● Work to be completed
The entries below contain pictures, which are to be left out; write out exactly, and only, the lines from the line with "User: What of L4V with A76V?" up to and including the line with "Reply: Predicted binding is far".

-.-.-

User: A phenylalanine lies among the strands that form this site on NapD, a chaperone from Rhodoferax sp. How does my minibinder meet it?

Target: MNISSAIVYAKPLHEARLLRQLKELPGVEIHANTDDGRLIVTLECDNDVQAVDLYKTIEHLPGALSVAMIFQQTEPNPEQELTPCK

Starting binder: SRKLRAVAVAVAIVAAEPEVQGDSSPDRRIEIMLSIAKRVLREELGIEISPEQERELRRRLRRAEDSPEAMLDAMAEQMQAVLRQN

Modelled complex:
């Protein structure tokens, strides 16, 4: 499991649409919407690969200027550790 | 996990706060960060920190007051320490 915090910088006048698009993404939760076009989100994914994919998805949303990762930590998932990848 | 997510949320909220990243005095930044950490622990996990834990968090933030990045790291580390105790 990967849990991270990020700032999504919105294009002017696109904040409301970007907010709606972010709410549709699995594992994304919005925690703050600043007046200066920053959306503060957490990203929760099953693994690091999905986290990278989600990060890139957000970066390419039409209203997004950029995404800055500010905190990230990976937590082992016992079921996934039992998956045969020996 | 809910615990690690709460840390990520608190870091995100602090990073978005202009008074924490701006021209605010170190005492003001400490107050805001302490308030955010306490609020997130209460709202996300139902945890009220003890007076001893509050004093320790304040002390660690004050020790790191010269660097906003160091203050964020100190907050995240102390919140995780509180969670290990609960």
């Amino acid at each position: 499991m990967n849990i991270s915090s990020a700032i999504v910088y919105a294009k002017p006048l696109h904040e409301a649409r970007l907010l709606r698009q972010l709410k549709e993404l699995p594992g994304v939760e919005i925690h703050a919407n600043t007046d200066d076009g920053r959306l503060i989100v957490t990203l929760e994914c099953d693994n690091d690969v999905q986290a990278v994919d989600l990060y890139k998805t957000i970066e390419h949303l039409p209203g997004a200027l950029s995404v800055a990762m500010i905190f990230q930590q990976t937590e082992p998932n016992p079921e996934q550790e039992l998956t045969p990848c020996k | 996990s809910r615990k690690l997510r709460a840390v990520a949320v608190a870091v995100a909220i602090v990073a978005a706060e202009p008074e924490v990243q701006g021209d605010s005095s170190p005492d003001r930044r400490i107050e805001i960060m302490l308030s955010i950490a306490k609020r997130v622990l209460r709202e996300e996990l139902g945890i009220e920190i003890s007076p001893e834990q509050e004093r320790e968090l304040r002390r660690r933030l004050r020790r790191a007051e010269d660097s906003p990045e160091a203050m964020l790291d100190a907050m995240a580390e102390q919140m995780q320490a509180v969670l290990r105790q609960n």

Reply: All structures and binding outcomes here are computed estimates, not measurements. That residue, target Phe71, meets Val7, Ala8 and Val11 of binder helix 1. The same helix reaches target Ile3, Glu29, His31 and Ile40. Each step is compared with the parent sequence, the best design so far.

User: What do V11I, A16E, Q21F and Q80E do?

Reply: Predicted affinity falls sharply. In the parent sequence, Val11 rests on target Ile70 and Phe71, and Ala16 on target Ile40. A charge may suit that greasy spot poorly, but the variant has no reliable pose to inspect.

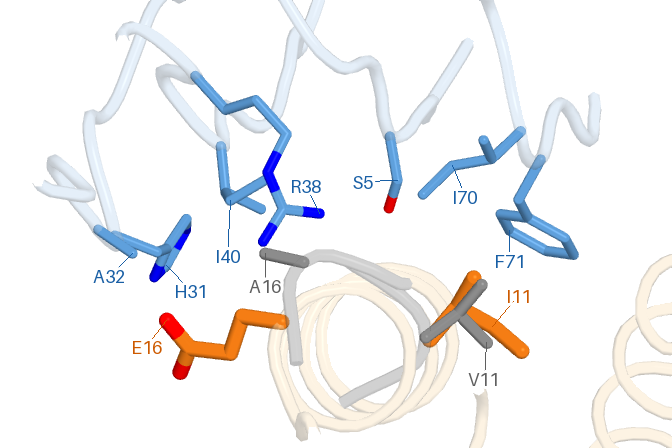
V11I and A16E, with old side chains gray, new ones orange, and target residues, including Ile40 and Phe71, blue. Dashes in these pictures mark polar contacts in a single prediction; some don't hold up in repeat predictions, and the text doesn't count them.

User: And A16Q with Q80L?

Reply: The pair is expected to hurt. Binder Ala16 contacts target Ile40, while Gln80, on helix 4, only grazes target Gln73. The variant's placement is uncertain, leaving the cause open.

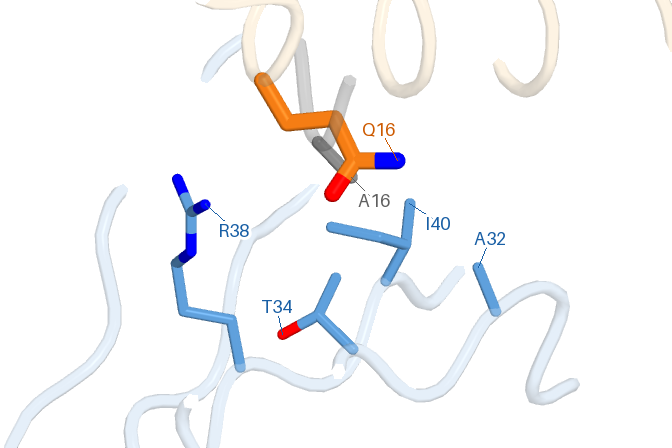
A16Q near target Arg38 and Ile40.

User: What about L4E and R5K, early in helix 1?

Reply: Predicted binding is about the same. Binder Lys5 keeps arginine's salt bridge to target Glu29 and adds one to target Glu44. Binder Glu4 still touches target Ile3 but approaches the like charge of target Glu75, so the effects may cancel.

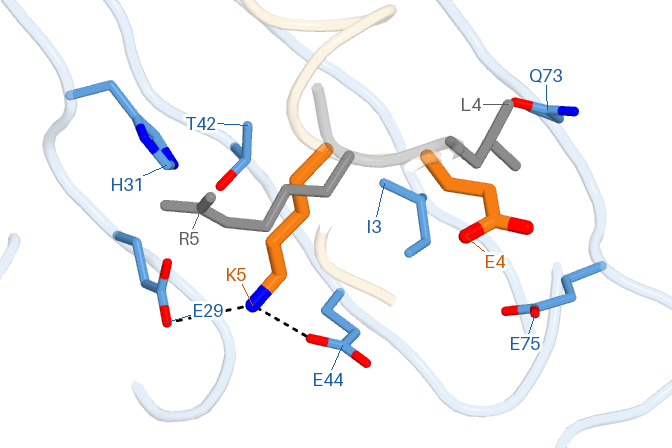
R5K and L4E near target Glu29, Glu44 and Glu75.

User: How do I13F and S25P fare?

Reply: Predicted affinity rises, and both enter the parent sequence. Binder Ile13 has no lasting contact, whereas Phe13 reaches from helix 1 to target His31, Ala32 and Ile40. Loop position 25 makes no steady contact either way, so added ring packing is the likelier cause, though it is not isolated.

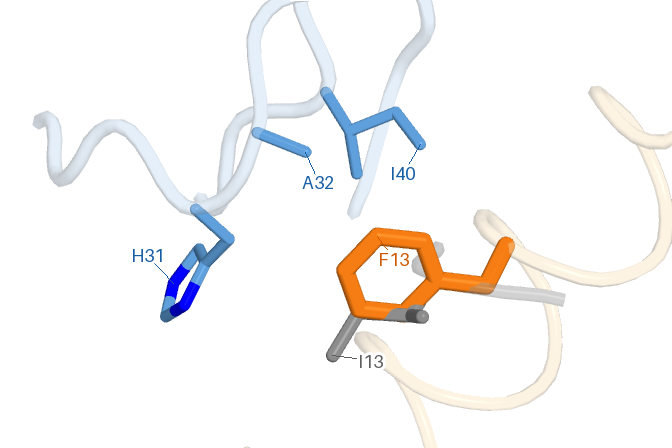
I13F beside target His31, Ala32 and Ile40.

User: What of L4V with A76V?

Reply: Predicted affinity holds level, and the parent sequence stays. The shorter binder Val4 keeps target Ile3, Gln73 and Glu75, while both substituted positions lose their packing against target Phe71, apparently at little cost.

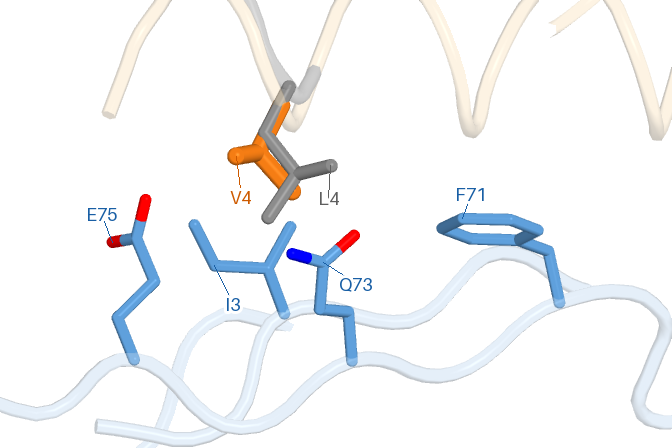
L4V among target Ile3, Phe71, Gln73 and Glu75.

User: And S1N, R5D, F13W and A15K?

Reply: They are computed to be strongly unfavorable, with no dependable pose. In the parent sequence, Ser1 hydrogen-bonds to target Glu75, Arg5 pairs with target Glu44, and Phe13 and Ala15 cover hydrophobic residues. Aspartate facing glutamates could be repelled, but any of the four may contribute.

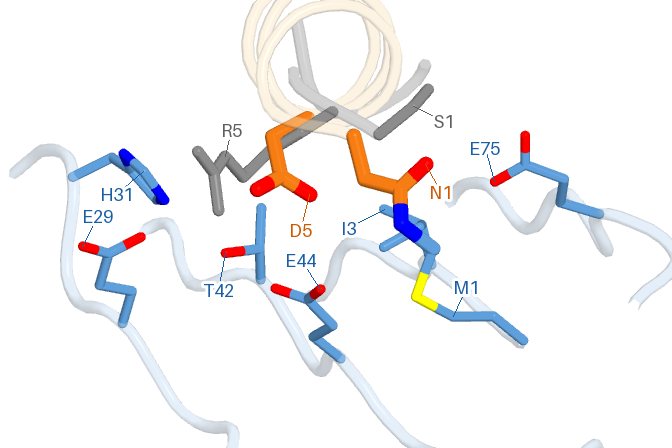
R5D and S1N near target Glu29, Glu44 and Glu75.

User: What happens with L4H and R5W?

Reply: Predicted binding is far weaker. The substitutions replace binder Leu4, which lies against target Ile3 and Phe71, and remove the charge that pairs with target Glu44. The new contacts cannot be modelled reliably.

-.-.-

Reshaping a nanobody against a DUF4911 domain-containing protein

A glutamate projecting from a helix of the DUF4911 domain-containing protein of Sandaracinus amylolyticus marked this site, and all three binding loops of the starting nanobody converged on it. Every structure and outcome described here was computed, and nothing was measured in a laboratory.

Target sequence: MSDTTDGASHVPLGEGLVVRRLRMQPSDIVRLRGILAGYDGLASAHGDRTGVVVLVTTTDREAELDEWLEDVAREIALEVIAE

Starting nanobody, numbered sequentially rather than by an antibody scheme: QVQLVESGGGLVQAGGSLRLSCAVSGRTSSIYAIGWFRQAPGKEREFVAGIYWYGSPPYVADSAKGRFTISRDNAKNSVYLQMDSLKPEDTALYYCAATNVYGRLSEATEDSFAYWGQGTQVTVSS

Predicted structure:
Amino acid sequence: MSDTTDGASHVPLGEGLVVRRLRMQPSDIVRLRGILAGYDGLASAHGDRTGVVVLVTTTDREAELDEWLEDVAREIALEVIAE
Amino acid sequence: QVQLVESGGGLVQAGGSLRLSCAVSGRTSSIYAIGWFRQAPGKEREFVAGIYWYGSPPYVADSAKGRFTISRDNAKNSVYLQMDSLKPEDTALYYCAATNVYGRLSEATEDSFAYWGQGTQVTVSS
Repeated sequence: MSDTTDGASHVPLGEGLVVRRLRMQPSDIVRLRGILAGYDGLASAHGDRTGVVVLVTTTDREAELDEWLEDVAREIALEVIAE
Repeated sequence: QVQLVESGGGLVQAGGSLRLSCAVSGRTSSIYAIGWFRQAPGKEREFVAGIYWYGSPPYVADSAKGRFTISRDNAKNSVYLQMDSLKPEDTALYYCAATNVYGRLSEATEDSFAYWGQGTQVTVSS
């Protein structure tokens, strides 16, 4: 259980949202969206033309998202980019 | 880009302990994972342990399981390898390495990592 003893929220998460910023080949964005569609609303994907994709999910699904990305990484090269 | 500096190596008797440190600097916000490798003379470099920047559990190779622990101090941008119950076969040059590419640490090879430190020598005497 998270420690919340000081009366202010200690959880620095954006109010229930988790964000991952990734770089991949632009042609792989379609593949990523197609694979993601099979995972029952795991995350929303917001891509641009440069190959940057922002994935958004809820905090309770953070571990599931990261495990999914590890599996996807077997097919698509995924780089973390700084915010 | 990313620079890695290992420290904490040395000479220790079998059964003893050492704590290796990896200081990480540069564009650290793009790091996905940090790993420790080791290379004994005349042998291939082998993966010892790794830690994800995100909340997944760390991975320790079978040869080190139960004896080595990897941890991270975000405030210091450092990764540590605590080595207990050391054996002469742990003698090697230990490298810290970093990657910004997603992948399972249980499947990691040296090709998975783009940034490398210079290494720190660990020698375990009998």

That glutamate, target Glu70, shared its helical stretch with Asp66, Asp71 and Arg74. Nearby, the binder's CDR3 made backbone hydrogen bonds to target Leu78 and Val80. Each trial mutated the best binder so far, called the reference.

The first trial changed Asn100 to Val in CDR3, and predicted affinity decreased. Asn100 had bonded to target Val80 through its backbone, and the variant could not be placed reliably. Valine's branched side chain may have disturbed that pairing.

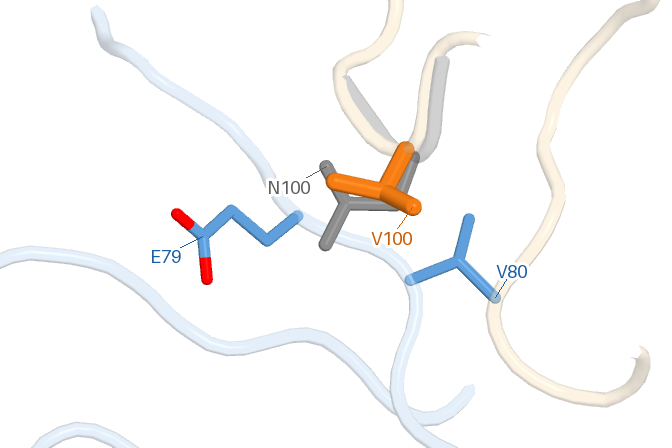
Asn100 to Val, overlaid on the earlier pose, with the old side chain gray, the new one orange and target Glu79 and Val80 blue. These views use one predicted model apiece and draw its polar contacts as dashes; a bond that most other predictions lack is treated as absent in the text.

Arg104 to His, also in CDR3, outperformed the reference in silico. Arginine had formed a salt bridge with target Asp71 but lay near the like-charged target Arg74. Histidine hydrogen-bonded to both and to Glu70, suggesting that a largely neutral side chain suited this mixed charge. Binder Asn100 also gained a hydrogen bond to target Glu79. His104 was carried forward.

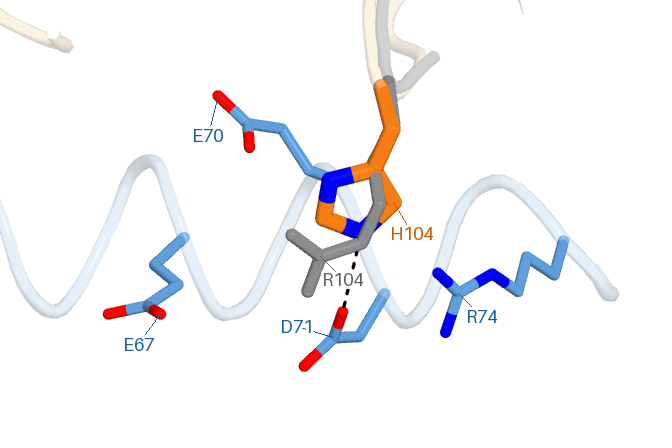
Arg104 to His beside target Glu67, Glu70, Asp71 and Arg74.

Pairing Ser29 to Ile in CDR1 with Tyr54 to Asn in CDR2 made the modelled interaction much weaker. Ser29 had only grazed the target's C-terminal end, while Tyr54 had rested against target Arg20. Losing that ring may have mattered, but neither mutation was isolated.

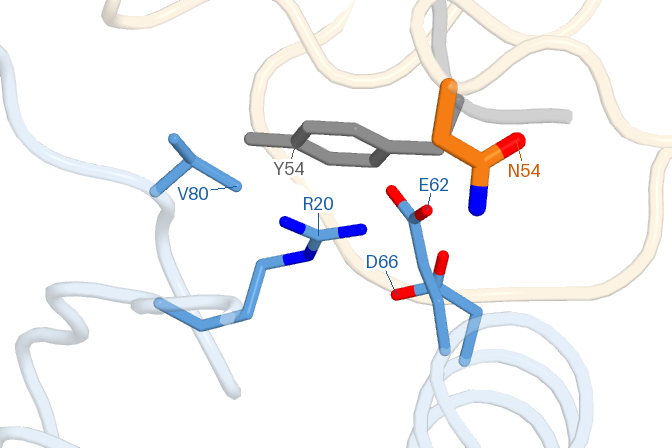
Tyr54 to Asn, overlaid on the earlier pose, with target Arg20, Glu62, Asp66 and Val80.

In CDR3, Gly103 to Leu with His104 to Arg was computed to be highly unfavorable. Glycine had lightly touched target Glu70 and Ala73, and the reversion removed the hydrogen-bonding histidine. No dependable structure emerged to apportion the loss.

-.-.-

● Exercise result
User: What of L4V with A76V?

Reply: Predicted affinity holds level, and the parent sequence stays. The shorter binder Val4 keeps target Ile3, Gln73 and Glu75, while both substituted positions lose their packing against target Phe71, apparently at little cost.

L4V among target Ile3, Phe71, Gln73 and Glu75.

User: And S1N, R5D, F13W and A15K?

Reply: They are computed to be strongly unfavorable, with no dependable pose. In the parent sequence, Ser1 hydrogen-bonds to target Glu75, Arg5 pairs with target Glu44, and Phe13 and Ala15 cover hydrophobic residues. Aspartate facing glutamates could be repelled, but any of the four may contribute.

R5D and S1N near target Glu29, Glu44 and Glu75.

User: What happens with L4H and R5W?

Reply: Predicted binding is far weaker. The substitutions replace binder Leu4, which lies against target Ile3 and Phe71, and remove the charge that pairs with target Glu44. The new contacts cannot be modelled reliably.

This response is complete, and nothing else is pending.